Repeat the lines from the one containing "The p.Glu83Lys edit, with" through the last line of the data, exactly, pictures omitted.

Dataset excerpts

BEGIN

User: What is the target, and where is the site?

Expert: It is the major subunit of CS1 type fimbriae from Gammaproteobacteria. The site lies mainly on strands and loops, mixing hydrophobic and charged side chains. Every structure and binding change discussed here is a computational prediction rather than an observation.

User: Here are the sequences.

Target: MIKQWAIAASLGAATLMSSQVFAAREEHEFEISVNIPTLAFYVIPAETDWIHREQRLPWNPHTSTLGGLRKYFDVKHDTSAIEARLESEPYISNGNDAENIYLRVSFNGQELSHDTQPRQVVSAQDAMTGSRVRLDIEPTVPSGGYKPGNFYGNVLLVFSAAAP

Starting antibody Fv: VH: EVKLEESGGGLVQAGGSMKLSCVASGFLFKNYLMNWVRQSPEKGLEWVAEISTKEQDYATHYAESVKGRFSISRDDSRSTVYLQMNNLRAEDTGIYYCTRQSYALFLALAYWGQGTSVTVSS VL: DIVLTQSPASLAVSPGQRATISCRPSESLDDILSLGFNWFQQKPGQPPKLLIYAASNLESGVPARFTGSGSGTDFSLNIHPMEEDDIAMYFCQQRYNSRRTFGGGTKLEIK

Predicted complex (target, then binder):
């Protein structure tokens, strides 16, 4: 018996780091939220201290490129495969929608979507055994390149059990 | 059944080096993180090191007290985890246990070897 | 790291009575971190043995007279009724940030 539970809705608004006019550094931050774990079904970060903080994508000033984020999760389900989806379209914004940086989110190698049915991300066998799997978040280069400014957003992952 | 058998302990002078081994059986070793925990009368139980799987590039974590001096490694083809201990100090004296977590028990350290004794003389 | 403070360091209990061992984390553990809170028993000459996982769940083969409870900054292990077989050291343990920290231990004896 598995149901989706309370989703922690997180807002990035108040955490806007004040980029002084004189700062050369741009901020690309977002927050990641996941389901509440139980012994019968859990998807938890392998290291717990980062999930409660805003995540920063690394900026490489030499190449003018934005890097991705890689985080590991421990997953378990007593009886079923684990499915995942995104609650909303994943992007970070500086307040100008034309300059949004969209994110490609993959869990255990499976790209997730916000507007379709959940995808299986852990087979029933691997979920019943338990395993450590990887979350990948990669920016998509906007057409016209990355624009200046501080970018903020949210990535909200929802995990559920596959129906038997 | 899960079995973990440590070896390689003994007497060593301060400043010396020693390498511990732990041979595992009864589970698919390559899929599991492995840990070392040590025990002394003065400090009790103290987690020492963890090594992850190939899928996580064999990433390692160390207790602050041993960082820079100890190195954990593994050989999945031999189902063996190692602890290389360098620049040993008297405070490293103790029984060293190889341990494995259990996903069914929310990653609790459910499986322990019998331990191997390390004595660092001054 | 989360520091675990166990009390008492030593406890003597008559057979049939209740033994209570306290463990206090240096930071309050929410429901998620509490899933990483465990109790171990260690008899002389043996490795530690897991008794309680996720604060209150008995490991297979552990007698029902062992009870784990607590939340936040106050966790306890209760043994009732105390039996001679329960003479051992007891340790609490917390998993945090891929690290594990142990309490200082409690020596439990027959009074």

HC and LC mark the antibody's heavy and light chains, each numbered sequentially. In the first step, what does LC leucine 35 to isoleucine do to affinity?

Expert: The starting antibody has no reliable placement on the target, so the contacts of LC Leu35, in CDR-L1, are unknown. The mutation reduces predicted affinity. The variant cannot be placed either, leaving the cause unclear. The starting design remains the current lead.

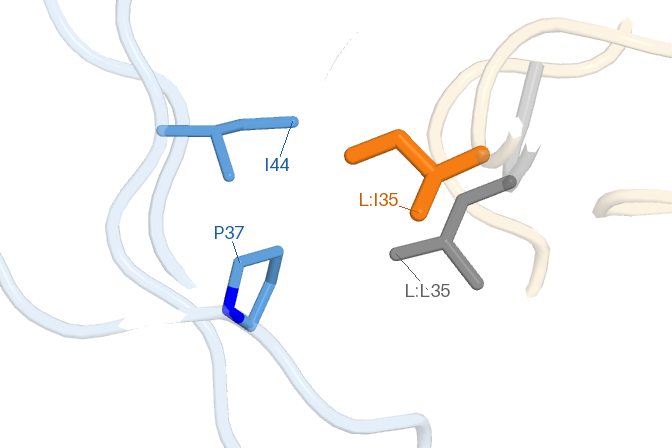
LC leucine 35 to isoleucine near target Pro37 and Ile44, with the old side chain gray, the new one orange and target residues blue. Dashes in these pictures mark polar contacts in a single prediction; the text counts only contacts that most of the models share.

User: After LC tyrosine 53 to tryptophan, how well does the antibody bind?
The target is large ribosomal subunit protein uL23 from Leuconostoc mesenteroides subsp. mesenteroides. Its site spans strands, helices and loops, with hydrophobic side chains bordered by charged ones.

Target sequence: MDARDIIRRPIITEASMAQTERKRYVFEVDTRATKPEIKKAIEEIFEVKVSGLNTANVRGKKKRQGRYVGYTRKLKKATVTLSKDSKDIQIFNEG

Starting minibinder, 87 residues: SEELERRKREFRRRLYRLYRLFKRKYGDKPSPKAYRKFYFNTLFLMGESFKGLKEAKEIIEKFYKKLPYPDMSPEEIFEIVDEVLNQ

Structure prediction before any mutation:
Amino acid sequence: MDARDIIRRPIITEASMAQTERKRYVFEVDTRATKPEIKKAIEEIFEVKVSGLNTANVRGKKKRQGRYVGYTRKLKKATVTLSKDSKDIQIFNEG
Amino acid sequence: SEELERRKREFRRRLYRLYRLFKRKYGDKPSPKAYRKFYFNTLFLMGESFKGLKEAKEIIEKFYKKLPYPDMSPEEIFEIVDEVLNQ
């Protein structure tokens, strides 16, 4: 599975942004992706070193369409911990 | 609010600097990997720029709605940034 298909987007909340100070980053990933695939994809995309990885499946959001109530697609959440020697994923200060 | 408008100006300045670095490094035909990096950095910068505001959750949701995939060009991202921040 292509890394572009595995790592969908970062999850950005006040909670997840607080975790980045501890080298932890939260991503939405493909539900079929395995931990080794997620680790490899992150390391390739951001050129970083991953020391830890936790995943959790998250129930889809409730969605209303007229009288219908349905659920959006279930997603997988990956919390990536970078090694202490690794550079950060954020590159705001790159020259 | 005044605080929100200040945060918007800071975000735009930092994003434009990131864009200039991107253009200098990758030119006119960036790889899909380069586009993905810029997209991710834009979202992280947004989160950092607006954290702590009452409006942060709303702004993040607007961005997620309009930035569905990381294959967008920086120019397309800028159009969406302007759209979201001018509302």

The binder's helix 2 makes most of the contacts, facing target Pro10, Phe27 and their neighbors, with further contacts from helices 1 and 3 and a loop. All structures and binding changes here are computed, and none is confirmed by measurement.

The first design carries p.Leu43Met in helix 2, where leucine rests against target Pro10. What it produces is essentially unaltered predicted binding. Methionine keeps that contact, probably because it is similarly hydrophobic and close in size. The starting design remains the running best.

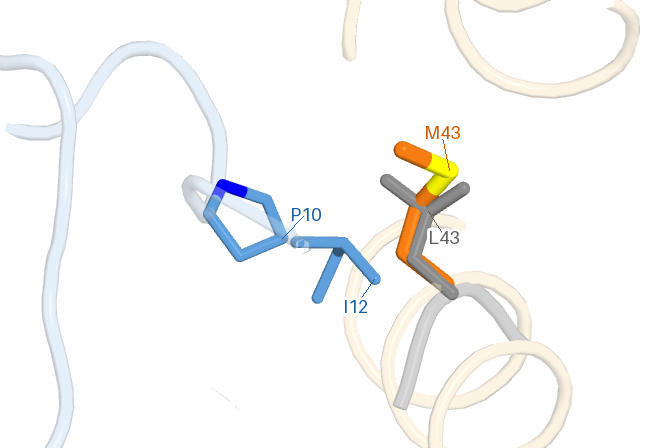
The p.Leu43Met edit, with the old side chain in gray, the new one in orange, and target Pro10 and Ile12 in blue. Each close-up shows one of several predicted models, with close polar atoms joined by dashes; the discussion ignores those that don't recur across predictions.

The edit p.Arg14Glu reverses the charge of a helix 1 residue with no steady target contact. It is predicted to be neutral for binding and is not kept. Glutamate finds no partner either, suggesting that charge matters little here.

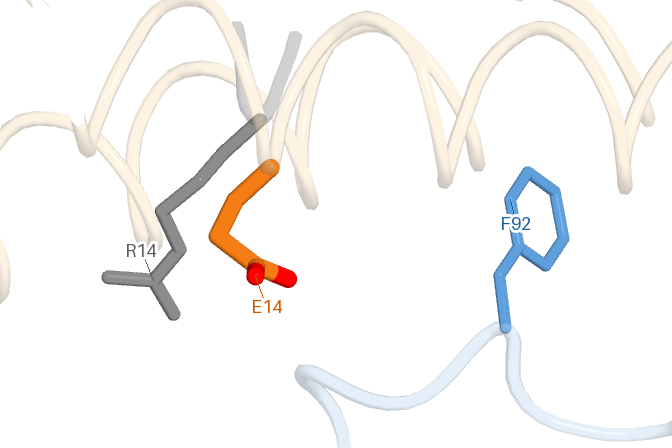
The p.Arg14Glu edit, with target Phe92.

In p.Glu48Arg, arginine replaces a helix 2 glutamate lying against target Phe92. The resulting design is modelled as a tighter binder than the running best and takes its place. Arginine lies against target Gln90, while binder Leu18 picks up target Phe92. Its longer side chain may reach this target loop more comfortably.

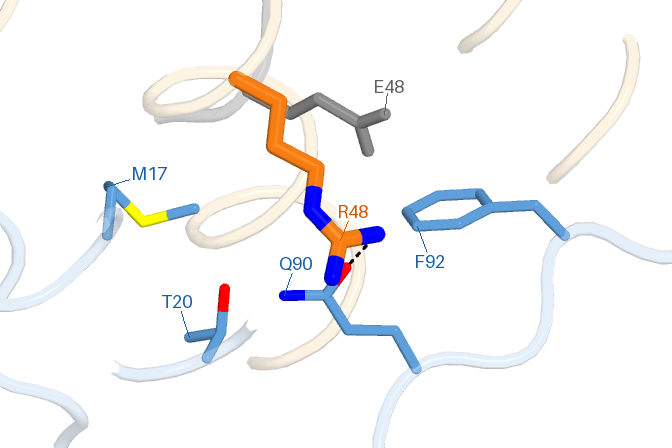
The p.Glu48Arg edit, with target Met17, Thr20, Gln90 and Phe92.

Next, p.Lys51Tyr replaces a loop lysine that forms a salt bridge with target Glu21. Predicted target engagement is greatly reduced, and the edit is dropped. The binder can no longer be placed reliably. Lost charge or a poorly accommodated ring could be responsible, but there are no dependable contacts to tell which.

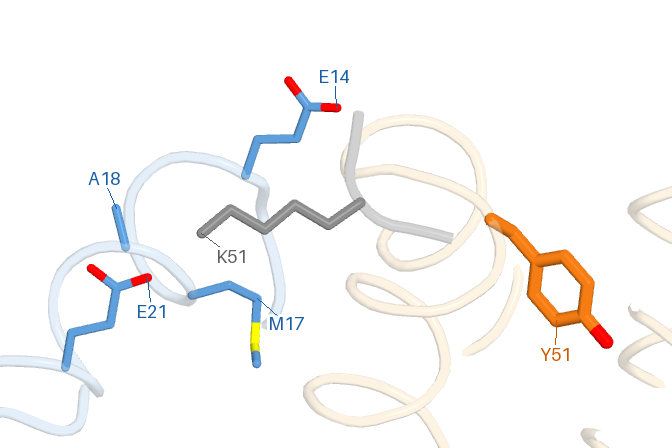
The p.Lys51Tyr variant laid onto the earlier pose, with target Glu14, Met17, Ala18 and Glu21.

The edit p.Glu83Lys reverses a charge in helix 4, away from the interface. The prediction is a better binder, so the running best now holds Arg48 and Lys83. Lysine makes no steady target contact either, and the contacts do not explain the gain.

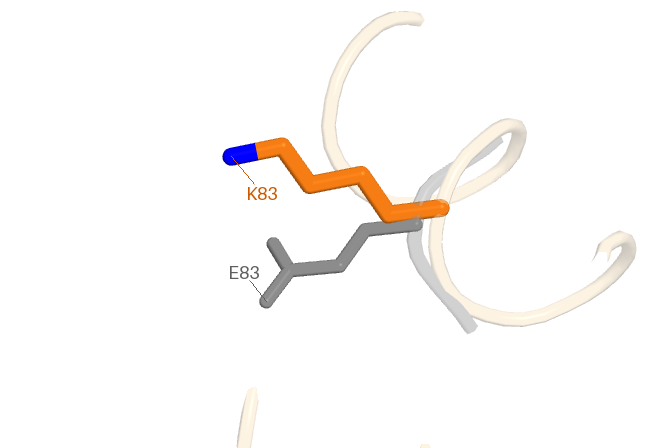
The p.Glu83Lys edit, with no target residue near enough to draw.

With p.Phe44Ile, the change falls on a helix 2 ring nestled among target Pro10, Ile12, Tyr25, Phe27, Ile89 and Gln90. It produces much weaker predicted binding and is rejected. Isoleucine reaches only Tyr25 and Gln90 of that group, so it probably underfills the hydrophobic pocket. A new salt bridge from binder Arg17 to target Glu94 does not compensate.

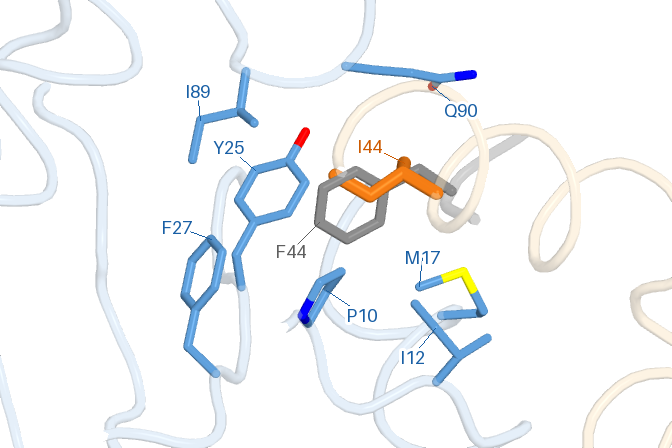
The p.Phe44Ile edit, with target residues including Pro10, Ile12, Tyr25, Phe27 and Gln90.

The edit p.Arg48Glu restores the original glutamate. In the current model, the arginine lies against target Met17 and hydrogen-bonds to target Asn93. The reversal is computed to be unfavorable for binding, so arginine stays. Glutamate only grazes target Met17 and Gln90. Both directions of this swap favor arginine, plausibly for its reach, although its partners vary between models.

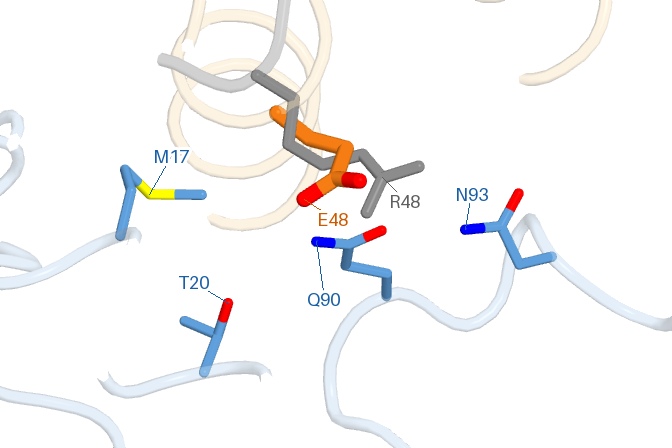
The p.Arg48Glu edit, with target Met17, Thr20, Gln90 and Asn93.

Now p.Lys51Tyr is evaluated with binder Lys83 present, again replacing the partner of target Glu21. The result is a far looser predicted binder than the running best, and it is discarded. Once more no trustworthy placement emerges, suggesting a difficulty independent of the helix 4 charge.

END

=== Response to the task ===
The p.Glu83Lys edit, with no target residue near enough to draw.

With p.Phe44Ile, the change falls on a helix 2 ring nestled among target Pro10, Ile12, Tyr25, Phe27, Ile89 and Gln90. It produces much weaker predicted binding and is rejected. Isoleucine reaches only Tyr25 and Gln90 of that group, so it probably underfills the hydrophobic pocket. A new salt bridge from binder Arg17 to target Glu94 does not compensate.

The p.Phe44Ile edit, with target residues including Pro10, Ile12, Tyr25, Phe27 and Gln90.

The edit p.Arg48Glu restores the original glutamate. In the current model, the arginine lies against target Met17 and hydrogen-bonds to target Asn93. The reversal is computed to be unfavorable for binding, so arginine stays. Glutamate only grazes target Met17 and Gln90. Both directions of this swap favor arginine, plausibly for its reach, although its partners vary between models.

The p.Arg48Glu edit, with target Met17, Thr20, Gln90 and Asn93.

Now p.Lys51Tyr is evaluated with binder Lys83 present, again replacing the partner of target Glu21. The result is a far looser predicted binder than the running best, and it is discarded. Once more no trustworthy placement emerges, suggesting a difficulty independent of the helix 4 charge.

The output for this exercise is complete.